**Supplied data**
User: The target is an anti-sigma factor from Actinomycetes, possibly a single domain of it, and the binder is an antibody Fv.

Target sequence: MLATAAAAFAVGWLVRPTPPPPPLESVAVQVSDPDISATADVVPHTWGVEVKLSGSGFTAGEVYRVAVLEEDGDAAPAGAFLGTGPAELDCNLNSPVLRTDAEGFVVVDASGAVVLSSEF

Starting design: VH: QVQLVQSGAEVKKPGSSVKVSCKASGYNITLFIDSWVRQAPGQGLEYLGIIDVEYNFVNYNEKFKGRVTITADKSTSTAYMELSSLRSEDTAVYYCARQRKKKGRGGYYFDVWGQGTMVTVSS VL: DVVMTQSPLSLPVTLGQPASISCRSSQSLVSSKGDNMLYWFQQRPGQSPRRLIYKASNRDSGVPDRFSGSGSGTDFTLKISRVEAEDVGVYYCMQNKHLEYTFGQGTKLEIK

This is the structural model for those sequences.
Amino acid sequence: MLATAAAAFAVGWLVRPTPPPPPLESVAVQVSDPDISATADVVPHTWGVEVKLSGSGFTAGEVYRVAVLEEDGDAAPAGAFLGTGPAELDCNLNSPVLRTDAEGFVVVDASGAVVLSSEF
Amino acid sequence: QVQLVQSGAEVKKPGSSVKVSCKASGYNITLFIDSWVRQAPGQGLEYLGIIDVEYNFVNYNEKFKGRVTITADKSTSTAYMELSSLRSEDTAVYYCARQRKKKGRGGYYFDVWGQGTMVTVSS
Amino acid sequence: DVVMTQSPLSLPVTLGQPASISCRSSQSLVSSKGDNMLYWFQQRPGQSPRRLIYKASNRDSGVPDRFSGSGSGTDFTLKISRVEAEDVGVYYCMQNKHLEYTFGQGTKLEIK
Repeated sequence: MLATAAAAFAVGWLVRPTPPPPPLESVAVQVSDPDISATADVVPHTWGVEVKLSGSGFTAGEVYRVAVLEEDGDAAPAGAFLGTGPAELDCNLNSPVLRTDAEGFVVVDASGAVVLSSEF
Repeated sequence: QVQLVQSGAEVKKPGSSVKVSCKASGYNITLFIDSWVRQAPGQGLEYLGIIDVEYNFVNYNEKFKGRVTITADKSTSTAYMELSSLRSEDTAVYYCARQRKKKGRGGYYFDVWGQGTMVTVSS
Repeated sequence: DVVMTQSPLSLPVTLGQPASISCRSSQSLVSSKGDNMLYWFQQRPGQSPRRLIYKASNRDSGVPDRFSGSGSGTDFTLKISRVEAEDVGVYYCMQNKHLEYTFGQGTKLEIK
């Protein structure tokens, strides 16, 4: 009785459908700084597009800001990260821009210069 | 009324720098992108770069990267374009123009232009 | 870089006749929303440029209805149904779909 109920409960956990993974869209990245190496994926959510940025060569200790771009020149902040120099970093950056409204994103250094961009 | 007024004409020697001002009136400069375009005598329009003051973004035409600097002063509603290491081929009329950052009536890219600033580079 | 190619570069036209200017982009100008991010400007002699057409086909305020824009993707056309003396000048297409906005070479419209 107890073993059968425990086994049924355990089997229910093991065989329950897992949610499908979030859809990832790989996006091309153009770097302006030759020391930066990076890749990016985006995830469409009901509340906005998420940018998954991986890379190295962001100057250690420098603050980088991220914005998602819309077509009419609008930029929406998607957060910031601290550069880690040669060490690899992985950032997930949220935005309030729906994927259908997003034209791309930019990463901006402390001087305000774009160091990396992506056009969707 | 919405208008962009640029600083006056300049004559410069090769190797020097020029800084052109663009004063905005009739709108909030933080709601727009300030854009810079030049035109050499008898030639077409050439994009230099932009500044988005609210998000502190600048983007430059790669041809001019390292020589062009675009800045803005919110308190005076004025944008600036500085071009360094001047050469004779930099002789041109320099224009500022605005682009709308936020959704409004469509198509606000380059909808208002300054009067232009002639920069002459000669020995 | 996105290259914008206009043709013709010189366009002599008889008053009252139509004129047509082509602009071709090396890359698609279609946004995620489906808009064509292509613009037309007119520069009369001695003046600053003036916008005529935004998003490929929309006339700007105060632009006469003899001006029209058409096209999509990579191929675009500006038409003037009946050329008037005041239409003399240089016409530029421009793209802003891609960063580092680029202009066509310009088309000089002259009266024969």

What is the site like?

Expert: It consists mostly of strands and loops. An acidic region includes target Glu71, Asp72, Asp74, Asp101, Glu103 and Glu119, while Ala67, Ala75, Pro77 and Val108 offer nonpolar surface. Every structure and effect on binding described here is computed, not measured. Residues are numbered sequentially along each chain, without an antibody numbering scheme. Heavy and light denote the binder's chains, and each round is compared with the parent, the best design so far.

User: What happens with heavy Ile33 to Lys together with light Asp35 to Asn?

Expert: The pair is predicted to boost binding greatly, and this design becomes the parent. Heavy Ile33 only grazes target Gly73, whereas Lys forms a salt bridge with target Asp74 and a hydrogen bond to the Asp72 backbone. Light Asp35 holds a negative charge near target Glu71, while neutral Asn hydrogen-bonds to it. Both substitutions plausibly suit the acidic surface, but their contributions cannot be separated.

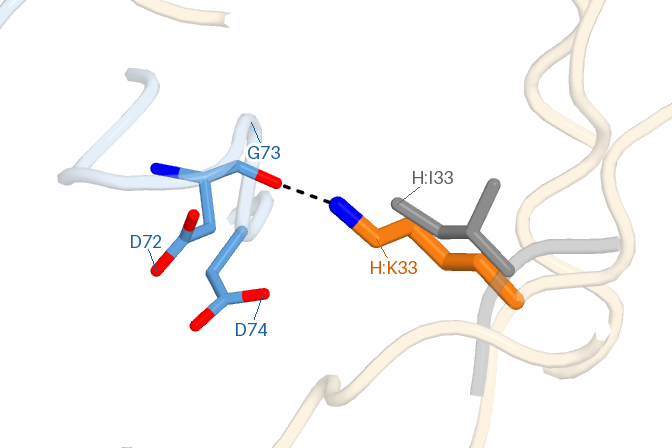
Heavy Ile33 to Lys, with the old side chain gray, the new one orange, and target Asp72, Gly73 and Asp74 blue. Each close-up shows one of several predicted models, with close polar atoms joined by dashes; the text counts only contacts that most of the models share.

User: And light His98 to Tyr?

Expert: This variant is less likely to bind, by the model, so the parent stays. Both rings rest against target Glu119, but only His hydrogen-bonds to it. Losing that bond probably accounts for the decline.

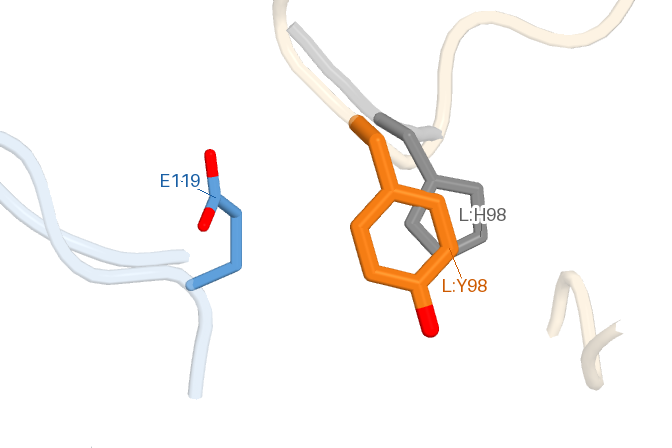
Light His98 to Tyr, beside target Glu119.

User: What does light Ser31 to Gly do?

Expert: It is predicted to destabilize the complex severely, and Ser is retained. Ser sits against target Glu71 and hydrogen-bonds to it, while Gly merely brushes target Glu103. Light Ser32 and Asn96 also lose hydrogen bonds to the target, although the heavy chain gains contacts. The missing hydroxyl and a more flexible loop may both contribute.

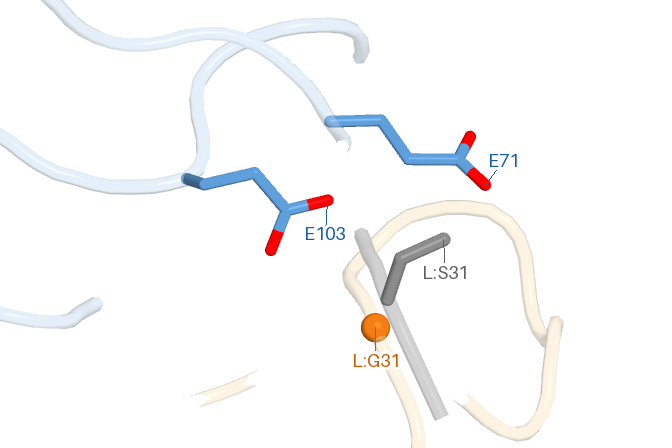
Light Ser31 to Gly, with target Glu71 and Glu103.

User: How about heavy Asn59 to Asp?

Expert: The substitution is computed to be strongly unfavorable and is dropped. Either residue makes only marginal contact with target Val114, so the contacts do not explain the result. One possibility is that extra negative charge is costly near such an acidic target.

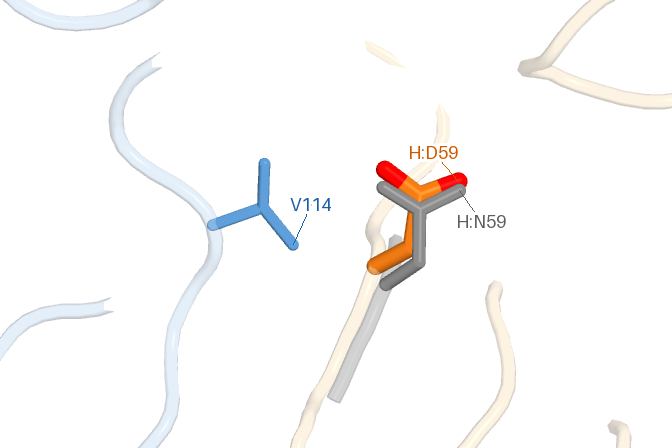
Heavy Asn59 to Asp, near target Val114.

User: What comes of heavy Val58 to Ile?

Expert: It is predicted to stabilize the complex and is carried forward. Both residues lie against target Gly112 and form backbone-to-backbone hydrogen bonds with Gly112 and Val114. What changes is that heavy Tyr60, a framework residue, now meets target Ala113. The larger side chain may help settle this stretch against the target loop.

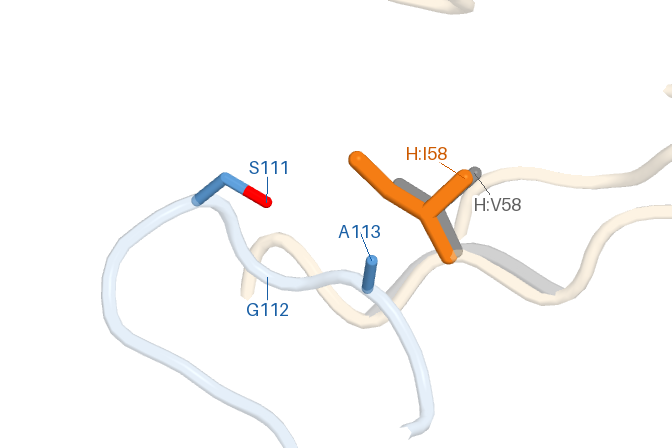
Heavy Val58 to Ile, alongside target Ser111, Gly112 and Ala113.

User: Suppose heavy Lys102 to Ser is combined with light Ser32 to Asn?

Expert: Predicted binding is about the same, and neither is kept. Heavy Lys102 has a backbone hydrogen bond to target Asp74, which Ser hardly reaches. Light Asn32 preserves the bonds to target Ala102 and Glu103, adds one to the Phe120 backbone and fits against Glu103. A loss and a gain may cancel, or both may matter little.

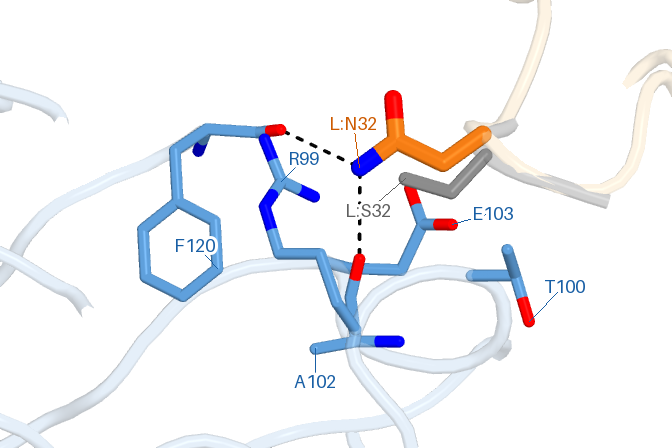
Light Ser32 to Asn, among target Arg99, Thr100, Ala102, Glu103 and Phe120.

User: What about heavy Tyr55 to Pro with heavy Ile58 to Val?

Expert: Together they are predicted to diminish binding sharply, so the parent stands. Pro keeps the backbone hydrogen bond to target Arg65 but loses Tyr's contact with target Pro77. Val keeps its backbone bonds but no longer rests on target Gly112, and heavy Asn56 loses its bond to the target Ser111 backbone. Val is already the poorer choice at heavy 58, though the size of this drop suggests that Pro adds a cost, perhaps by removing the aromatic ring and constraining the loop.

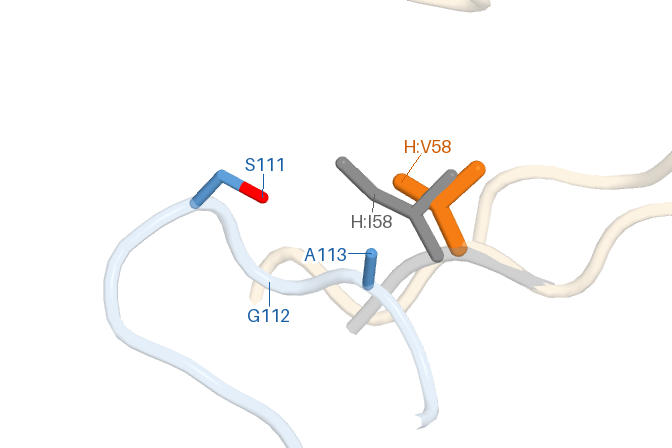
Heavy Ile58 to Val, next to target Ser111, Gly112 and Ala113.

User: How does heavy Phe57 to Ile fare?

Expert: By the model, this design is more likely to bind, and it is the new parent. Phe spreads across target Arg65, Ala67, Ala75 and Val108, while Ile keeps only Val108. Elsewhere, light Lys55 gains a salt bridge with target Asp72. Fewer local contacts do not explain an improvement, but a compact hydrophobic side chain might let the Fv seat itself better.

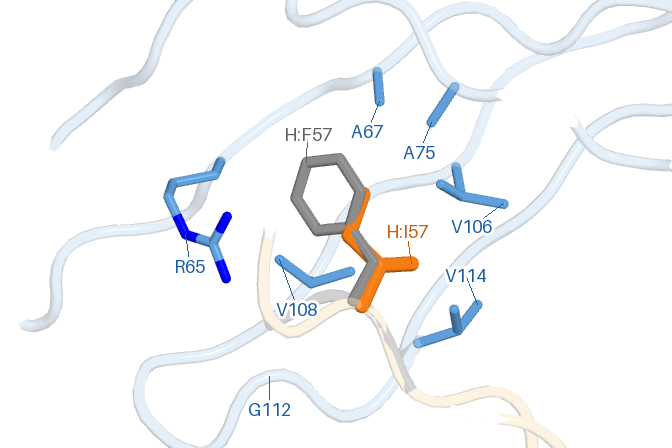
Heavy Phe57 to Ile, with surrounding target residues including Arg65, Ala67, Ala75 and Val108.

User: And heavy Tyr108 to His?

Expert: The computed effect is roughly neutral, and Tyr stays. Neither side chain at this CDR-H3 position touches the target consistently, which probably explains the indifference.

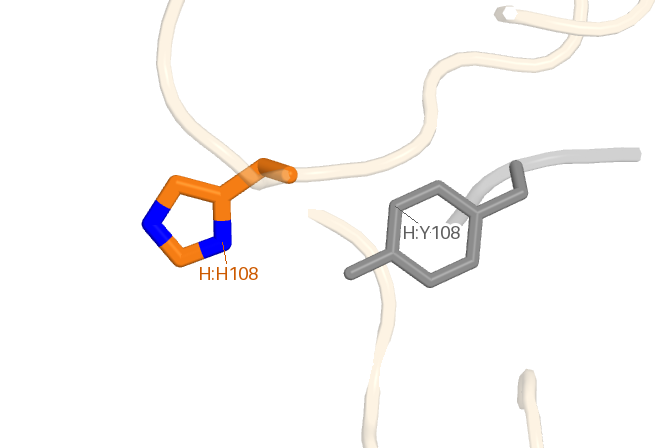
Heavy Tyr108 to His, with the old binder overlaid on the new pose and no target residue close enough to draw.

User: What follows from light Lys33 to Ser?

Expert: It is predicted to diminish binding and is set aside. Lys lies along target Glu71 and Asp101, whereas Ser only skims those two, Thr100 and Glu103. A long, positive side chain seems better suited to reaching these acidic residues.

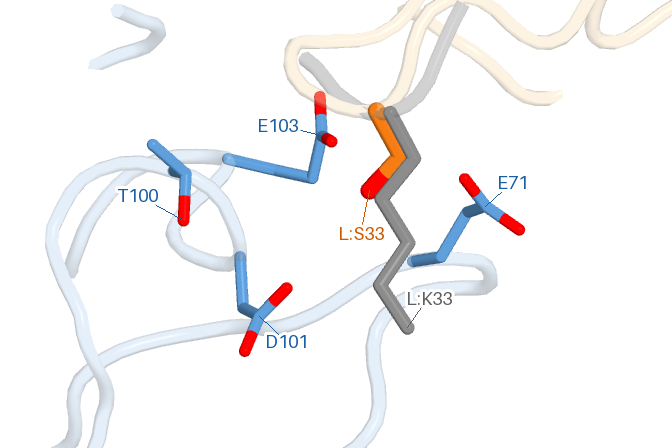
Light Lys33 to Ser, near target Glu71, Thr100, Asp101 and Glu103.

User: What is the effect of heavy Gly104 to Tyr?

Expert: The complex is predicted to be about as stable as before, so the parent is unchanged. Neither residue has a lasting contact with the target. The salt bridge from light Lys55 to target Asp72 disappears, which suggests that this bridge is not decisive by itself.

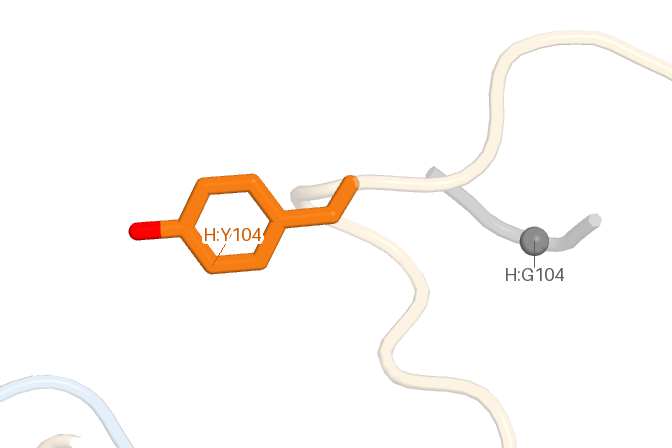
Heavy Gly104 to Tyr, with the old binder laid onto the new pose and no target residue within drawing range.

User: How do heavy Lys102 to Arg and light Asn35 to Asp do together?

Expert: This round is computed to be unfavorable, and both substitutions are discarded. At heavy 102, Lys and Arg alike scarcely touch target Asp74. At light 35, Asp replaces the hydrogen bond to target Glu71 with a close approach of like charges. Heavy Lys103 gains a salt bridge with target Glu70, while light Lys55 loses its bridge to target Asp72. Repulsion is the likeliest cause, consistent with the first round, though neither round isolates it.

**Task to carry out**
Would you please copy every line from the listing above that contains the word "antibody"?

**Result of this task**
User: The target is an anti-sigma factor from Actinomycetes, possibly a single domain of it, and the binder is an antibody Fv.
Expert: It consists mostly of strands and loops. An acidic region includes target Glu71, Asp72, Asp74, Asp101, Glu103 and Glu119, while Ala67, Ala75, Pro77 and Val108 offer nonpolar surface. Every structure and effect on binding described here is computed, not measured. Residues are numbered sequentially along each chain, without an antibody numbering scheme. Heavy and light denote the binder's chains, and each round is compared with the parent, the best design so far.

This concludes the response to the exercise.